8 June 2016

FiveThirtyEight: What Makes A GOP Leader Resist Trump?

Sixty, to be exact. By my count, that is the number of Republican governors, U.S. senators and U.S. representatives whose public position is that they outright oppose Trump or that they are not yet ready to commit one way or the other. Thirteen are in the #NeverTrump club (four senators, one governor and eight House members), and 47 are in the “maybe later/maybe never” camp, spearheaded by Sen. Ted Cruz and, until recently, Ryan. [...]

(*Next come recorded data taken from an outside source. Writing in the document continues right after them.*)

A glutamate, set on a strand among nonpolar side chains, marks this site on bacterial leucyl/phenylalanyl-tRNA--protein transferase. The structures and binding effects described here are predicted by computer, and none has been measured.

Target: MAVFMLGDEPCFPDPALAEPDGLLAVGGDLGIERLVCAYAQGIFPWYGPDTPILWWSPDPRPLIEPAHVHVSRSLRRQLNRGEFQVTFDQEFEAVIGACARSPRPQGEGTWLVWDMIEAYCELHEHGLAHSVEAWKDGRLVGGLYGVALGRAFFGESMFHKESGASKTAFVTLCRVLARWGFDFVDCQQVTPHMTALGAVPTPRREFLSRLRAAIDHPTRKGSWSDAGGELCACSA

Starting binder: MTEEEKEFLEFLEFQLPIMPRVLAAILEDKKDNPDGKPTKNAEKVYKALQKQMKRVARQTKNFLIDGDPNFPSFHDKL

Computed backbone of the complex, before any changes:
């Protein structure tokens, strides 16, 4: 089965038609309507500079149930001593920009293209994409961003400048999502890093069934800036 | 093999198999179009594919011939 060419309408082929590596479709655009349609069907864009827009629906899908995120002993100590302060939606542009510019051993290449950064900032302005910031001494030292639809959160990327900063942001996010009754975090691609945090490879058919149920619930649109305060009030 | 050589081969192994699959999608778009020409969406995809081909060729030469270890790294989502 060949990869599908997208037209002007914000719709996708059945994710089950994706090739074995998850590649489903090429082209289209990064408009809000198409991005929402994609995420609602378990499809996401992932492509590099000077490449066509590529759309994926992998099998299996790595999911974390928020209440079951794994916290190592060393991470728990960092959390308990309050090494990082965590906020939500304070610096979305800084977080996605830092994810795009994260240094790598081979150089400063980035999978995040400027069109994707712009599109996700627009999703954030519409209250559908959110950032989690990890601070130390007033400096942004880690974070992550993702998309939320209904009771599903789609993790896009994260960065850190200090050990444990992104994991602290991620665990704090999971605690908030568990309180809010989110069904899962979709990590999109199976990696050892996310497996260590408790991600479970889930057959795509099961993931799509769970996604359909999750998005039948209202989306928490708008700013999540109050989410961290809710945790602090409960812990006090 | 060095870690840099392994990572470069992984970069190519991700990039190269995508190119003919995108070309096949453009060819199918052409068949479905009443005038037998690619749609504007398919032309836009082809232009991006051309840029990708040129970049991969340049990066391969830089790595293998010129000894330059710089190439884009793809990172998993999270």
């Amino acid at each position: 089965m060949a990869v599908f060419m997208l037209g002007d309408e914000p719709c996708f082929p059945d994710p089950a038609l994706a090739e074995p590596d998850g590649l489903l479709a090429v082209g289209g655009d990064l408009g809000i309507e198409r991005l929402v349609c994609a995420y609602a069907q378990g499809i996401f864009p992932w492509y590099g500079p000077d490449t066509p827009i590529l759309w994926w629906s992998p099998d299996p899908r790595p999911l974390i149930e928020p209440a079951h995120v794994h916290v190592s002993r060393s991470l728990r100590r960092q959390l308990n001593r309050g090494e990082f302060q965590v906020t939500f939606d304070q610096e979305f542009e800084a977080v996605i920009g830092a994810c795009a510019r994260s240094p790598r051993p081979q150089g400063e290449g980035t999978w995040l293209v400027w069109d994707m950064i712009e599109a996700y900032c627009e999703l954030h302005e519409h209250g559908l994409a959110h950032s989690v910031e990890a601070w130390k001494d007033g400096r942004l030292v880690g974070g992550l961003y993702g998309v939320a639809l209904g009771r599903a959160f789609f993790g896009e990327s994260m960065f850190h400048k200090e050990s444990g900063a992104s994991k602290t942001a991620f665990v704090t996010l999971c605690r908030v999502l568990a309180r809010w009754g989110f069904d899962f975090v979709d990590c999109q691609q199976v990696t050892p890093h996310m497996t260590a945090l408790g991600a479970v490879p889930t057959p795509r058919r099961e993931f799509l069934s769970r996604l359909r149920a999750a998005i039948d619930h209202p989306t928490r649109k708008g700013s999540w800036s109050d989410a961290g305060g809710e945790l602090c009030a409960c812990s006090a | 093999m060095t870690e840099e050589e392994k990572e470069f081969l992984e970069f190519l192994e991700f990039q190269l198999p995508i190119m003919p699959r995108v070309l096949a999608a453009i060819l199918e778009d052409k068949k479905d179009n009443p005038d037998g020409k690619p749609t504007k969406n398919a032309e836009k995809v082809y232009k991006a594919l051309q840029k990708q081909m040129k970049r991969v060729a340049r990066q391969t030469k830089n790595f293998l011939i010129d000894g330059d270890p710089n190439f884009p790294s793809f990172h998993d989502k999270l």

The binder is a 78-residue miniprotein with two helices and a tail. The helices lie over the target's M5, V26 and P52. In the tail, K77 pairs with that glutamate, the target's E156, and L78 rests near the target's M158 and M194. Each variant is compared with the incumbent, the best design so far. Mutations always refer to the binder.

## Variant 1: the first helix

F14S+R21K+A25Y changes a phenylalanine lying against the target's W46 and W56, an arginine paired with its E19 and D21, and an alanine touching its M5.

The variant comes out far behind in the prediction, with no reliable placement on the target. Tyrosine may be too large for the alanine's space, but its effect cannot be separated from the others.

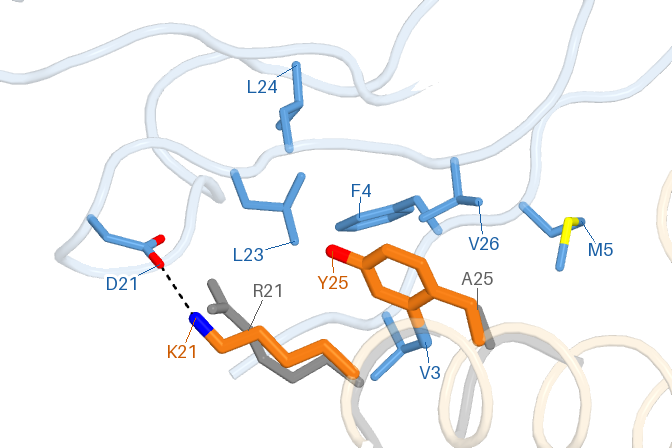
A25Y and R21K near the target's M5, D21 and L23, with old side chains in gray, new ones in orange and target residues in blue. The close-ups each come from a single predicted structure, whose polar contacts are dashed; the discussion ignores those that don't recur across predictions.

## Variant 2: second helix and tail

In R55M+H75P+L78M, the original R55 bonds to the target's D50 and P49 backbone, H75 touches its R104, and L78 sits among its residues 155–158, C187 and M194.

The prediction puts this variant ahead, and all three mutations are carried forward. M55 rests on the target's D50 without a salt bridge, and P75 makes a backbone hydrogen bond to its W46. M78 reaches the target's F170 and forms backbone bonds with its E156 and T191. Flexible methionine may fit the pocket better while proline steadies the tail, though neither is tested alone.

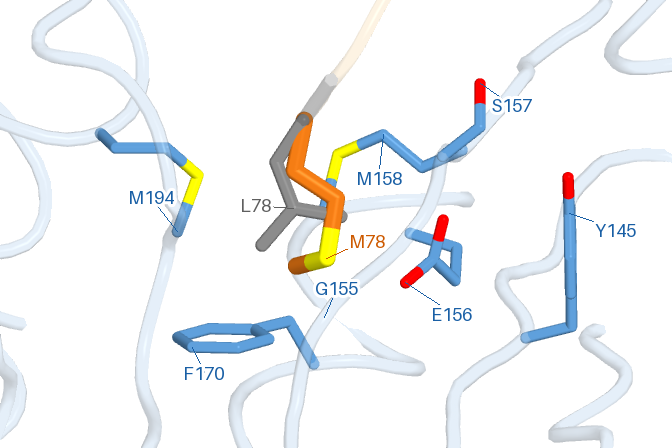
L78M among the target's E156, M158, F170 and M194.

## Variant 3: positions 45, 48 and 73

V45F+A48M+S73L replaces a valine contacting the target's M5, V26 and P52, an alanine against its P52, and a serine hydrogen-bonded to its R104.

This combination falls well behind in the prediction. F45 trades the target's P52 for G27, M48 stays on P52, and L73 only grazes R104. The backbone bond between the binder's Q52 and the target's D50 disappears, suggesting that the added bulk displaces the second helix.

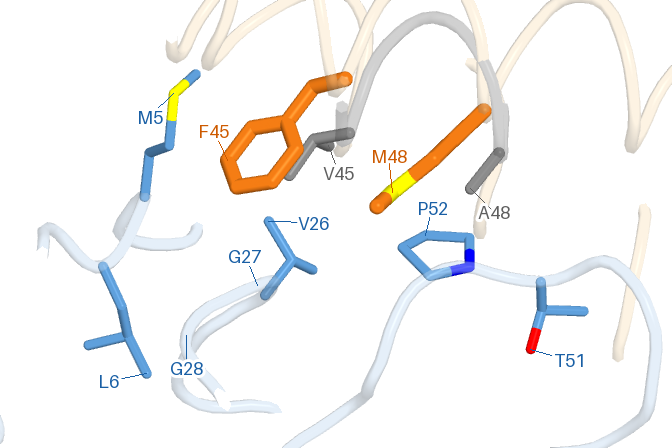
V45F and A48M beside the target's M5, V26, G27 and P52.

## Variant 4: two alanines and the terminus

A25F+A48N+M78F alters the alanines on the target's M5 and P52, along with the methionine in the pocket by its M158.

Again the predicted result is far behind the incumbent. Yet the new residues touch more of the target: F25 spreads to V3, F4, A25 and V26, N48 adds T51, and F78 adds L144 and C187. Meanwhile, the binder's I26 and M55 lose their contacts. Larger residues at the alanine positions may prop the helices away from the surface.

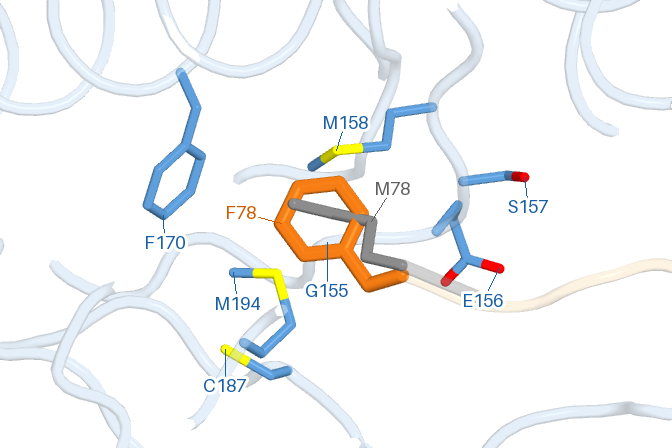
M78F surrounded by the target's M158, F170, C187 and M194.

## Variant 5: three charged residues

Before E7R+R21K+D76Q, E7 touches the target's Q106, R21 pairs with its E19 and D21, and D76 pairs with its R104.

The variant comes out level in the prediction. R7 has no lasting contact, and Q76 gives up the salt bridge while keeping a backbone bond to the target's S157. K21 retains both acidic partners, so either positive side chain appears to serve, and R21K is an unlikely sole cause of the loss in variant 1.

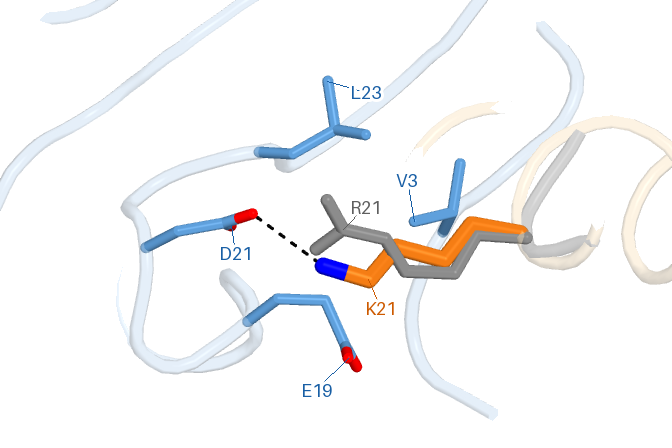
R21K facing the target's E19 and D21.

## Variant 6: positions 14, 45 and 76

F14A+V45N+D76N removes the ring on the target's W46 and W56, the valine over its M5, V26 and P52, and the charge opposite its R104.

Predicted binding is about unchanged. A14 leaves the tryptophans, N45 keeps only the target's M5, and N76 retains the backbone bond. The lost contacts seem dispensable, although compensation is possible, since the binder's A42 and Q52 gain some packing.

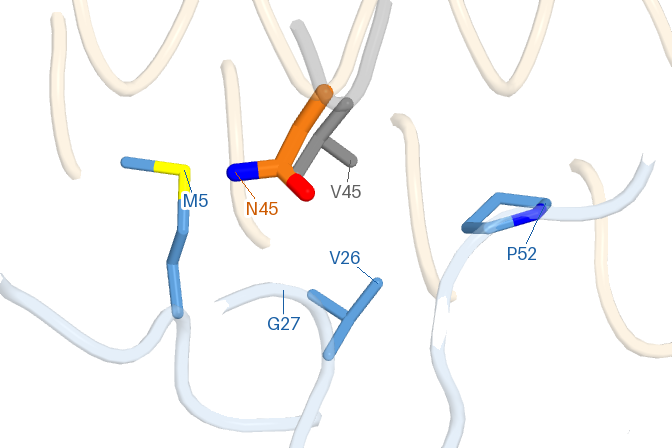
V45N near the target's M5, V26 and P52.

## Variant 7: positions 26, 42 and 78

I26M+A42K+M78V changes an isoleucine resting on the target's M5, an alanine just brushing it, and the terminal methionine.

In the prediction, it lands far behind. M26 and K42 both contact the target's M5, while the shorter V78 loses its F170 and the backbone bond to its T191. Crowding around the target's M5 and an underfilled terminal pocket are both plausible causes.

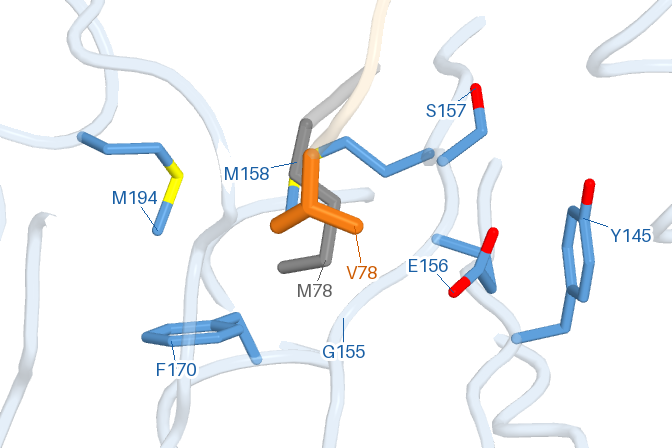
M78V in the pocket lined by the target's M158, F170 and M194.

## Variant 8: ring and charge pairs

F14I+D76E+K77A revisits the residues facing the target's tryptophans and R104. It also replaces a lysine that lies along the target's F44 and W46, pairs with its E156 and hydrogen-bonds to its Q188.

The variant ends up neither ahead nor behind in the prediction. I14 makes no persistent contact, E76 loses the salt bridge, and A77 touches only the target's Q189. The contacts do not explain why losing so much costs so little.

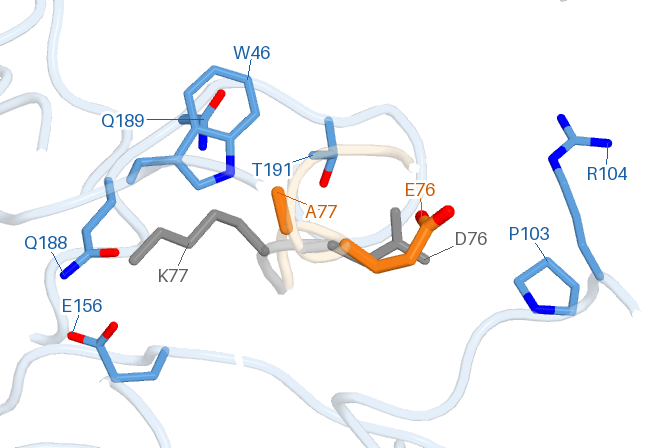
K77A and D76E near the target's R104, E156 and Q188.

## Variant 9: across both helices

This analysis provides some support for the hypothesis that Republicans who are not currently in office or are not looking to get elected have an easier time resisting the pressure to unite around their party’s presumptive nominee. Republicans who are facing voters this year are more likely to be supporting Trump. Within that group, 83 percent have fallen in line behind their party’s presumptive nominee, compared with 76 percent of those who are retiring or who are not up for re-election until 2018 or 2020. In fact, three of the 20 House Republicans who are retiring from Congress are outright opposing Trump (Reps. Reid Ribble, Scott Rigell and Richard Hanna), compared with five among all other 226 House Republicans. And after all, the highest-profile Republicans to oppose Trump for now — George W. Bush, Jeb Bush, Romney — get to watch from the sidelines. [....]

That speaks to the difficulty of capturing what motivates opposition to Trump through a conventional centrism/conservatism binary. Among openly anti-Trump Republicans are some with the lowest DW-Nominate scores, such as Rep. Bob Dold of Illinois, and some with the highest, such as Huelskamp and Rep. Justin Amash of Michigan.